With the dual simplex method, you start with a basic solution to the original problem that is "superoptimal" (objective value at least as good as an optimal solution but probably better than optimal) but infeasible. The corresponding dual solution with be feasible in the dual but suboptimal. You then apply dual simplex pivots (equivalent to regular pivots if you were solving the dual problem) until a feasible solution is found. I'm too lazy to go into greater detail, but both dual simplex and the two-phase method should be explained in most introductory in texts on LP.

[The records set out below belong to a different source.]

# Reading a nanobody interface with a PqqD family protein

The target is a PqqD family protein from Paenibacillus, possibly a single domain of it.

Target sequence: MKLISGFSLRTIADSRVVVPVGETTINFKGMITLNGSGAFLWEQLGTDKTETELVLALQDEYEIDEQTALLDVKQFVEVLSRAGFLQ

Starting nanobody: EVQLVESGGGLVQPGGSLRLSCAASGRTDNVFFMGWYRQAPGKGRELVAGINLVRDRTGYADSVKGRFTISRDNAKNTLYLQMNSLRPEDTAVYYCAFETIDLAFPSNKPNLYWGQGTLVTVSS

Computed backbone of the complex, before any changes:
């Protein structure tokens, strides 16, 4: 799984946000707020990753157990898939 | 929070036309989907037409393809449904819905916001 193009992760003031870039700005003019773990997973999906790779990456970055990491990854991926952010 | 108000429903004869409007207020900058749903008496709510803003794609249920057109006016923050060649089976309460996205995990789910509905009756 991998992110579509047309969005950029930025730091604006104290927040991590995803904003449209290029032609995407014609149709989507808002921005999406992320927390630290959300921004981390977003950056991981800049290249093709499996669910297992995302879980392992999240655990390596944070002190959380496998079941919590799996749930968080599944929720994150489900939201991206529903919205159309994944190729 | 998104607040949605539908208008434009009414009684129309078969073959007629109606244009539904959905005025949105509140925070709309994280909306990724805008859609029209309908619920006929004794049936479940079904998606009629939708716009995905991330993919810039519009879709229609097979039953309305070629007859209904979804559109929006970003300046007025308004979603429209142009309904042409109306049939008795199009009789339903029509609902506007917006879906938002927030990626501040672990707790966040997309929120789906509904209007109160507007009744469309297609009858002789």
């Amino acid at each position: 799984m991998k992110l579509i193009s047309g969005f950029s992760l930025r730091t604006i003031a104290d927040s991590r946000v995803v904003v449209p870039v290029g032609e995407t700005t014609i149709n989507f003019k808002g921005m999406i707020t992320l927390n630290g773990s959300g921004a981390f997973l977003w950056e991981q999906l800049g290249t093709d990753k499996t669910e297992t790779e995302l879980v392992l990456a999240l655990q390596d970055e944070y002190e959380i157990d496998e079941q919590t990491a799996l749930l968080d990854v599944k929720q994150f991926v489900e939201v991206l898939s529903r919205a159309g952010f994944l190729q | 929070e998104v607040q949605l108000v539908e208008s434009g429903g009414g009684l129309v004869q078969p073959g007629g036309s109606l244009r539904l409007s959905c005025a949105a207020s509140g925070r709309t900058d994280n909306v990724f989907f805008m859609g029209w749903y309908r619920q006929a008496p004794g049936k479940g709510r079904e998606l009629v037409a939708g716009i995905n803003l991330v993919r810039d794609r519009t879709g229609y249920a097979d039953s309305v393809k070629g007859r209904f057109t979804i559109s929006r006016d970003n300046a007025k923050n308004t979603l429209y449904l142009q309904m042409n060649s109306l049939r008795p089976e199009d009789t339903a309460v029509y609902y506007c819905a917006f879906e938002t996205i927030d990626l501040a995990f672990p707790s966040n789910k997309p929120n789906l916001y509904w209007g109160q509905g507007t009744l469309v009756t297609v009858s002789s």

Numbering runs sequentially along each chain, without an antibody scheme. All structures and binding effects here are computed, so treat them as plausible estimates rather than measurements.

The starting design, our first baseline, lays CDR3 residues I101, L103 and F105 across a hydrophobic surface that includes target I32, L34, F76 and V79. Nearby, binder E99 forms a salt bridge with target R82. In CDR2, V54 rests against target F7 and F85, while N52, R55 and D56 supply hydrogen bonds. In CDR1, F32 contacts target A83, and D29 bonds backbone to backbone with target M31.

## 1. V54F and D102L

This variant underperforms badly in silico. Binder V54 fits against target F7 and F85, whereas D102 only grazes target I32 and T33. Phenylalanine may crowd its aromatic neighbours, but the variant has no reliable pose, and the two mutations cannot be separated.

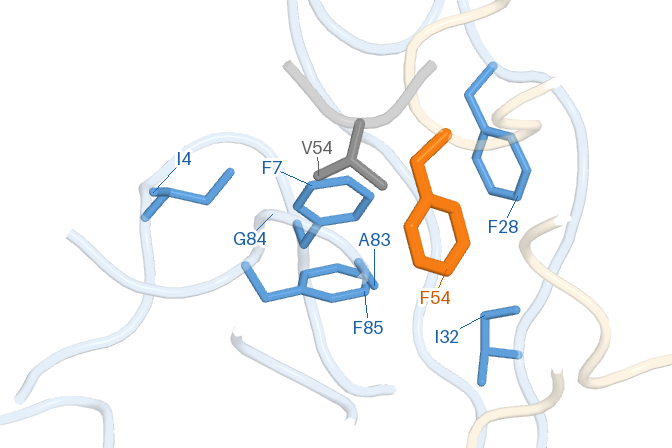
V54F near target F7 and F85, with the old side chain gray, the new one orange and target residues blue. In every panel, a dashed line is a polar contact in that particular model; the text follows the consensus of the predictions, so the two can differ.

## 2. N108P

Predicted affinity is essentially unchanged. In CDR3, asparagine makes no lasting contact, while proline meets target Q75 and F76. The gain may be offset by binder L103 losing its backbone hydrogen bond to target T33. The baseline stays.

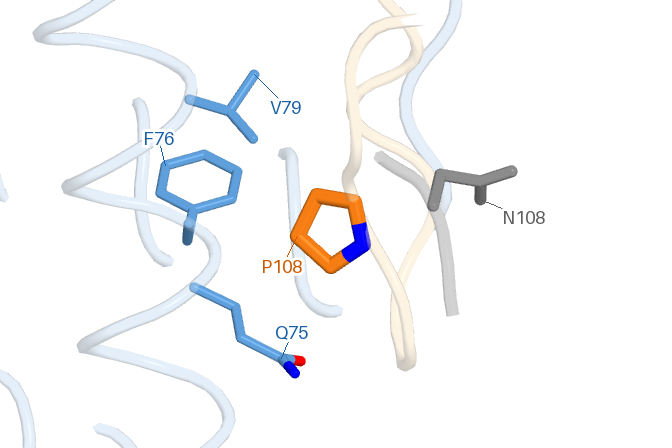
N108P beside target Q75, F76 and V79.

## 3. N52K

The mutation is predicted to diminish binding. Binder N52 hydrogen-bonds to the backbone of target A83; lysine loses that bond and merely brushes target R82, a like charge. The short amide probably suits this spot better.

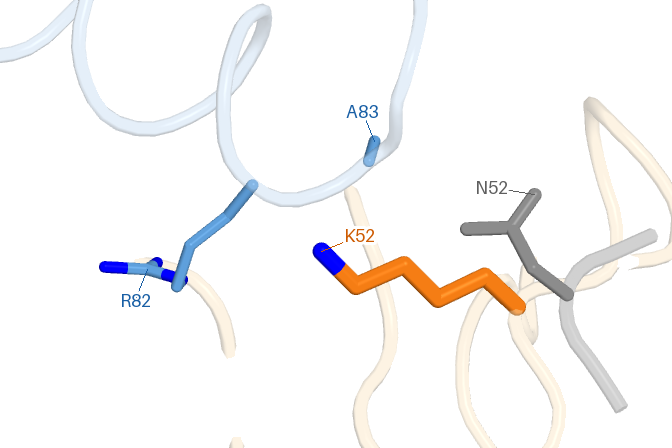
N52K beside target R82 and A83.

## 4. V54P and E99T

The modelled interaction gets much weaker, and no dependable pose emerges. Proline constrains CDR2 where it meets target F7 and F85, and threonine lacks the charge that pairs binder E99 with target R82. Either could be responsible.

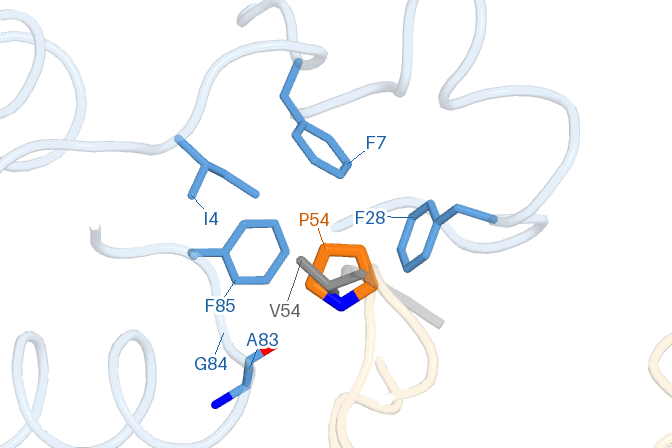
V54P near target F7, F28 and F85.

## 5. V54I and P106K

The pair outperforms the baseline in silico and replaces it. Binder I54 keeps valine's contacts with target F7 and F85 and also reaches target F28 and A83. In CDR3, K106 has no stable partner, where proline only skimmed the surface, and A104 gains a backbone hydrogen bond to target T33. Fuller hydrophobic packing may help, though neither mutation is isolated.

Essentially, we intersect two planes, so the valid points are on a line. Use the two equations to express $x_2$ and $x_3$ in terms of $x_1$, for example. Use this to express the objective function in terms of $x_1$ only. $x_2 \ge 0$ and $x_3 \ge 0$ also become inequalities for $x_1$. You will end up with a linear function for $x_1$ as objective function and a closed interval of valid $x_1$. One of the end points of that interval will be optimal.

>>> from sympy import *
>>> M = Matrix([[ 1, 3, 1, 3],
[ 1,-2,-2, 4]])
>>> M.rref()
(Matrix([
[1, 0, -4/5, 18/5],
[0, 1,  3/5, -1/5]]), [0, 1])


Hence, the intersection of the two planes is the line parameterized as follows

$$\begin{bmatrix} x_1\\ x_2\\ x_3\end{bmatrix} = \begin{bmatrix} \frac{18}{5}\\ -\frac{1}{5}\\ 0\end{bmatrix} + t \begin{bmatrix} \frac{4}{5}\\ -\frac{3}{5}\\ 1\end{bmatrix}$$

Imposing nonnegativity constraints, $x_1, x_2, x_3 \geq 0$, we obtain

$$\begin{array}{rl} t &\geq -\frac 92\\ t &\leq -\frac 13 \\ t &\geq 0\end{array}$$

which is clearly infeasible. The line does not intersect the nonnegative octant. Thus, the given linear program is infeasible. There is no maximum.